Within 5 minutes I was at this persons front door. I kept saying to myself, "this person is in their 80's so Aidan, hold your composure". As the door was answered, I just put both my hands up in the air to reach out and give this individual a giant hug, I love giving free giant hugs. What happened next is probably what can then best be described as my tears being pushed out from my eyes. "Just go with the flow Aidan" I thought to myself, (sorry about that pun). It took the best part of 10-15mins for both of our emotive minds to chill-lax, settle down and we did. The next bit probably sounds weird, but the feelings I was getting as we caught up on the past was like I had just gone to confession. That description, now that I have just written it and read it back again, and again, just sounds so perfect.

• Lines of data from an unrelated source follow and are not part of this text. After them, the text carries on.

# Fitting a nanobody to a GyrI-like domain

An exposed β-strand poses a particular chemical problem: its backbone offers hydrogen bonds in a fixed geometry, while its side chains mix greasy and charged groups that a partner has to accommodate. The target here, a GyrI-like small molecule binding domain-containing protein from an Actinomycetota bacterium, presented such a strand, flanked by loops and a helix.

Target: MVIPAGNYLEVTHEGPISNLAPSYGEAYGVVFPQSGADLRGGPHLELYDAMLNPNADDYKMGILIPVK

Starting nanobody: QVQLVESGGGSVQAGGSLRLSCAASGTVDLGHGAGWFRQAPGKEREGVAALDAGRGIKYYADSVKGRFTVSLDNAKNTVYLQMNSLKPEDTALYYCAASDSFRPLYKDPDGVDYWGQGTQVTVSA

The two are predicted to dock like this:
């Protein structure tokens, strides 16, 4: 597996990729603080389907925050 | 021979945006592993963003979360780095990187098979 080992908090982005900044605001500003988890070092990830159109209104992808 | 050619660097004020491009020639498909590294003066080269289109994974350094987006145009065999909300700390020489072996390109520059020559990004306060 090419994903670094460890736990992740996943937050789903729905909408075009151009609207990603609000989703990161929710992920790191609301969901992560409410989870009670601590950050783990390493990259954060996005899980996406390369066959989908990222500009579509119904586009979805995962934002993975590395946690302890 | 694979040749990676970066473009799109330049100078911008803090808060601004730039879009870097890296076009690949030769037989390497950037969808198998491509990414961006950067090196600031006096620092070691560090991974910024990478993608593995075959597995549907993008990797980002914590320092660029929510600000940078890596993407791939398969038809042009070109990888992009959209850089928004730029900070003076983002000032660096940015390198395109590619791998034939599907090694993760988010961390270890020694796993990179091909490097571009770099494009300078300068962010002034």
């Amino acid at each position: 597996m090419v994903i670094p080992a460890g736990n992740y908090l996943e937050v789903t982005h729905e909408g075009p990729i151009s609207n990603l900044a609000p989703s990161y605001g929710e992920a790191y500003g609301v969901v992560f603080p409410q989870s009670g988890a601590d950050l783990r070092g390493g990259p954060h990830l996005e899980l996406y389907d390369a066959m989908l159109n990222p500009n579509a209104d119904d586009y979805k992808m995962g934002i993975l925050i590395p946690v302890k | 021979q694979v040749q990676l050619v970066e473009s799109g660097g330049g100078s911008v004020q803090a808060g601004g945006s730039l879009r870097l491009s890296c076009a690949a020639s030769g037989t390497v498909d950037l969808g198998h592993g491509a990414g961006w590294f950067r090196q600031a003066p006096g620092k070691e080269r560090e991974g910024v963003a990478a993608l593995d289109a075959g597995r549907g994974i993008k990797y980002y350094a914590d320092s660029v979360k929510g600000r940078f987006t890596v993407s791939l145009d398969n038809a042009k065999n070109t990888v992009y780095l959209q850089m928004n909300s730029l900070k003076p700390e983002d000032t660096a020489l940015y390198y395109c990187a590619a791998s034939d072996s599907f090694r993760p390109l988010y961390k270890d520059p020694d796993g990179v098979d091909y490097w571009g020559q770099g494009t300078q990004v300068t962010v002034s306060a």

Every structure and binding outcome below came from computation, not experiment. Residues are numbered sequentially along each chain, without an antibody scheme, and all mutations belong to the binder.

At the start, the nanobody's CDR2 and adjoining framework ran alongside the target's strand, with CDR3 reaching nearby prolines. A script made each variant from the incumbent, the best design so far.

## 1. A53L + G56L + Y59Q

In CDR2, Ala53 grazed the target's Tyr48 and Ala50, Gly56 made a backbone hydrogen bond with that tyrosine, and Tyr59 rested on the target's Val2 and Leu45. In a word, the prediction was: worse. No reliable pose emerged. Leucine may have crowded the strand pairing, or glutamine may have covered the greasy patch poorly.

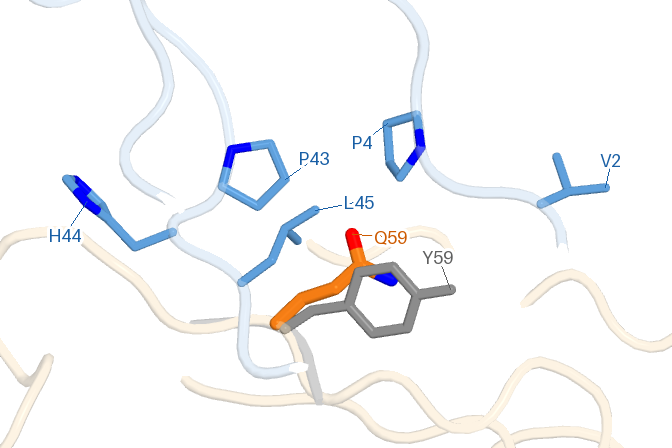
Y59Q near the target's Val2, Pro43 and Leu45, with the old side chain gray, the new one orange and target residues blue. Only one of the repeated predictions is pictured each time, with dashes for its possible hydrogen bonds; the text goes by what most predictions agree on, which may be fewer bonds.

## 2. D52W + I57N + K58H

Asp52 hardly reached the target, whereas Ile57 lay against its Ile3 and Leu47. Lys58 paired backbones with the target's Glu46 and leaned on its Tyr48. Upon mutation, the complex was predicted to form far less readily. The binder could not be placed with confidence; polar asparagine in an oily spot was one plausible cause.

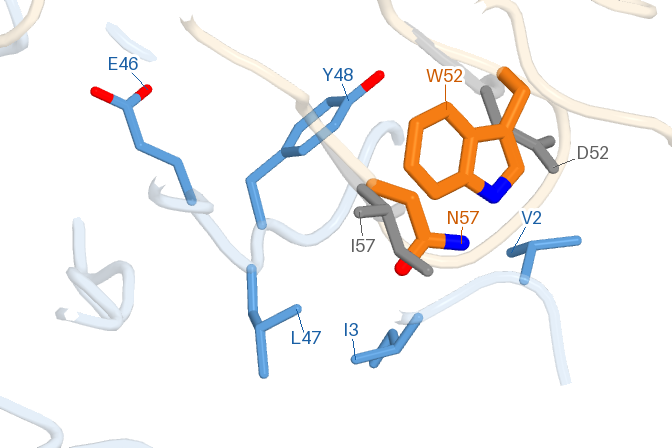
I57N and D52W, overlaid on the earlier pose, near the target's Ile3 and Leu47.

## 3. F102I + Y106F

An hour and a half just rocketed by like 15mins. In my heart of hearts I knew, just knew I had done the right thing. As I went to bed last night (I'm writing this at 5:45am) I felt happy, happy in my mind but more than that, happy in my gut too, you know, that deeper happiness. I slept really well last night, if you leave out my 5:45am wake up.
If I went to enquire? I'm sure the other party slept just fine too.
Thanks as always for reading my blog.
I hope in small way, you took something of use from it.